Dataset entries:
<<<<

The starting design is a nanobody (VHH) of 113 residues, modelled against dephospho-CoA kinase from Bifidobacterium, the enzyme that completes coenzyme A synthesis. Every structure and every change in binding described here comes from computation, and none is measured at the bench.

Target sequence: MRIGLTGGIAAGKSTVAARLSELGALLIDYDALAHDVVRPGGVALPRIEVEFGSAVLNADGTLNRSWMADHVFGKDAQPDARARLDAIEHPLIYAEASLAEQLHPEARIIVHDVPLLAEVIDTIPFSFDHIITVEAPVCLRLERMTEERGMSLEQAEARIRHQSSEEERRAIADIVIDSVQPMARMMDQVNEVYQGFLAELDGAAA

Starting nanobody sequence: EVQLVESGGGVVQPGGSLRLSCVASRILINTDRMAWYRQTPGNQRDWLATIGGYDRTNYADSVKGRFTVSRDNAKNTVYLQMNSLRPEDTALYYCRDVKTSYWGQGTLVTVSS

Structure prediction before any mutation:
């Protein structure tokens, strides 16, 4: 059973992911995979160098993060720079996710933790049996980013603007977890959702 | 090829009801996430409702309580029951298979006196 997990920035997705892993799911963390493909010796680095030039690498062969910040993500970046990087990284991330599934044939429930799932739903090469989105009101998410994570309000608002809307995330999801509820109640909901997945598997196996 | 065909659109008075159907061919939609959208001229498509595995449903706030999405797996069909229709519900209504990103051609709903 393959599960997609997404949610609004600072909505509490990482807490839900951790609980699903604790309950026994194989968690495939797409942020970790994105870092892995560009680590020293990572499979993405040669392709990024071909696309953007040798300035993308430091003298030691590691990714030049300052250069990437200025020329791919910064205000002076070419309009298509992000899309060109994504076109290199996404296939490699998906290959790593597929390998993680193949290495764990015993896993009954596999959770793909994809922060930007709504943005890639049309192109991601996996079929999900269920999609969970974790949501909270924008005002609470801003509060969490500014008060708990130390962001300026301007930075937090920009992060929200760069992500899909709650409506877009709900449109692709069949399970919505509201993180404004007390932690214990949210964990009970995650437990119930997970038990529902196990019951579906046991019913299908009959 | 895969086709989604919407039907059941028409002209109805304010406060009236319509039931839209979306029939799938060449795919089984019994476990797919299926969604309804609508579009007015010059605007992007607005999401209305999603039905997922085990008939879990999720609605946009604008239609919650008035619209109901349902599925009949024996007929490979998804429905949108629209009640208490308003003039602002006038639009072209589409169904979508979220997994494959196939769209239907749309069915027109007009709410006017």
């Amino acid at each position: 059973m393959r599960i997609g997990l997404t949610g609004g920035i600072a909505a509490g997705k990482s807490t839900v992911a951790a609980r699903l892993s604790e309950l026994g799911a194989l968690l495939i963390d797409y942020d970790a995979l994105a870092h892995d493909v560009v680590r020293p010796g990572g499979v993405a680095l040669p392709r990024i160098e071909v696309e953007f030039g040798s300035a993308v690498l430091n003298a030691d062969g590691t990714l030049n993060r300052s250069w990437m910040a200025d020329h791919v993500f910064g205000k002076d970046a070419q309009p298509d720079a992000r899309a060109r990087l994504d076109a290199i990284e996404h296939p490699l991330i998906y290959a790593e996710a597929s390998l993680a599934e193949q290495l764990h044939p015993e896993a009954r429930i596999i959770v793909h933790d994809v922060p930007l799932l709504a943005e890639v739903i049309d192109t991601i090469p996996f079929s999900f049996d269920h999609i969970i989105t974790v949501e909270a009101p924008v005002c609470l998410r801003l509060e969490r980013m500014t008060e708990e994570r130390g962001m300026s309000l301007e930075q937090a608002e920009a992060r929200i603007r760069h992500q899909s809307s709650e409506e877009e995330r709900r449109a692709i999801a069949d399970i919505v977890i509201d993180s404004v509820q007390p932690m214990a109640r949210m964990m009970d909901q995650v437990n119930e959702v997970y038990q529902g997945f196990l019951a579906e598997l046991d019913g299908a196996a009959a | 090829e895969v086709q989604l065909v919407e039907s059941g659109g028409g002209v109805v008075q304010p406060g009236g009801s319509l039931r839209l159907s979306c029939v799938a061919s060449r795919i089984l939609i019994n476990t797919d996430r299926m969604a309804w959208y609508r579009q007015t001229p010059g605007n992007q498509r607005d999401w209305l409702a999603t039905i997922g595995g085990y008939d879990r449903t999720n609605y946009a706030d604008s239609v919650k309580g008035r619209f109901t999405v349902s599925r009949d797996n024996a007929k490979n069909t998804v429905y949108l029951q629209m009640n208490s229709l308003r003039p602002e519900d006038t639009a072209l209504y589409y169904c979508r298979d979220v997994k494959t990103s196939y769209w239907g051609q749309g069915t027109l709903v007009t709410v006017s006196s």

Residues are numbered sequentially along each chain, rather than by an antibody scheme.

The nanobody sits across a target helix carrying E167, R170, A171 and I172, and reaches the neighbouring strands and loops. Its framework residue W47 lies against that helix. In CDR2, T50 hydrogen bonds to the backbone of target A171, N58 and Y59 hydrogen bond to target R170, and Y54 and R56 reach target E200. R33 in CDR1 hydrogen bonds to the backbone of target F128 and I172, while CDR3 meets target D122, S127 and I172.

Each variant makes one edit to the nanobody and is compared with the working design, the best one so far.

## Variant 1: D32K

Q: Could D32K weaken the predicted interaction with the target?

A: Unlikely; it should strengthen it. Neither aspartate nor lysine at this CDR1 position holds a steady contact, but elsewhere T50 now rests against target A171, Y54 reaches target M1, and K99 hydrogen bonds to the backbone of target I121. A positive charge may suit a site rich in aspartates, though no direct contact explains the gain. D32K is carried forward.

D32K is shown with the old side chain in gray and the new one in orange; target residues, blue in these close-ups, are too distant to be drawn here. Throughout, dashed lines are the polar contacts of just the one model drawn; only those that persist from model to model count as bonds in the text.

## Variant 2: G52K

>>>>

— ACTION ITEM —
Copy out each line of the data in which the word "sequence" appears.

— EXERCISE SOLUTION —
Target sequence: MRIGLTGGIAAGKSTVAARLSELGALLIDYDALAHDVVRPGGVALPRIEVEFGSAVLNADGTLNRSWMADHVFGKDAQPDARARLDAIEHPLIYAEASLAEQLHPEARIIVHDVPLLAEVIDTIPFSFDHIITVEAPVCLRLERMTEERGMSLEQAEARIRHQSSEEERRAIADIVIDSVQPMARMMDQVNEVYQGFLAELDGAAA
Starting nanobody sequence: EVQLVESGGGVVQPGGSLRLSCVASRILINTDRMAWYRQTPGNQRDWLATIGGYDRTNYADSVKGRFTVSRDNAKNTVYLQMNSLRPEDTALYYCRDVKTSYWGQGTLVTVSS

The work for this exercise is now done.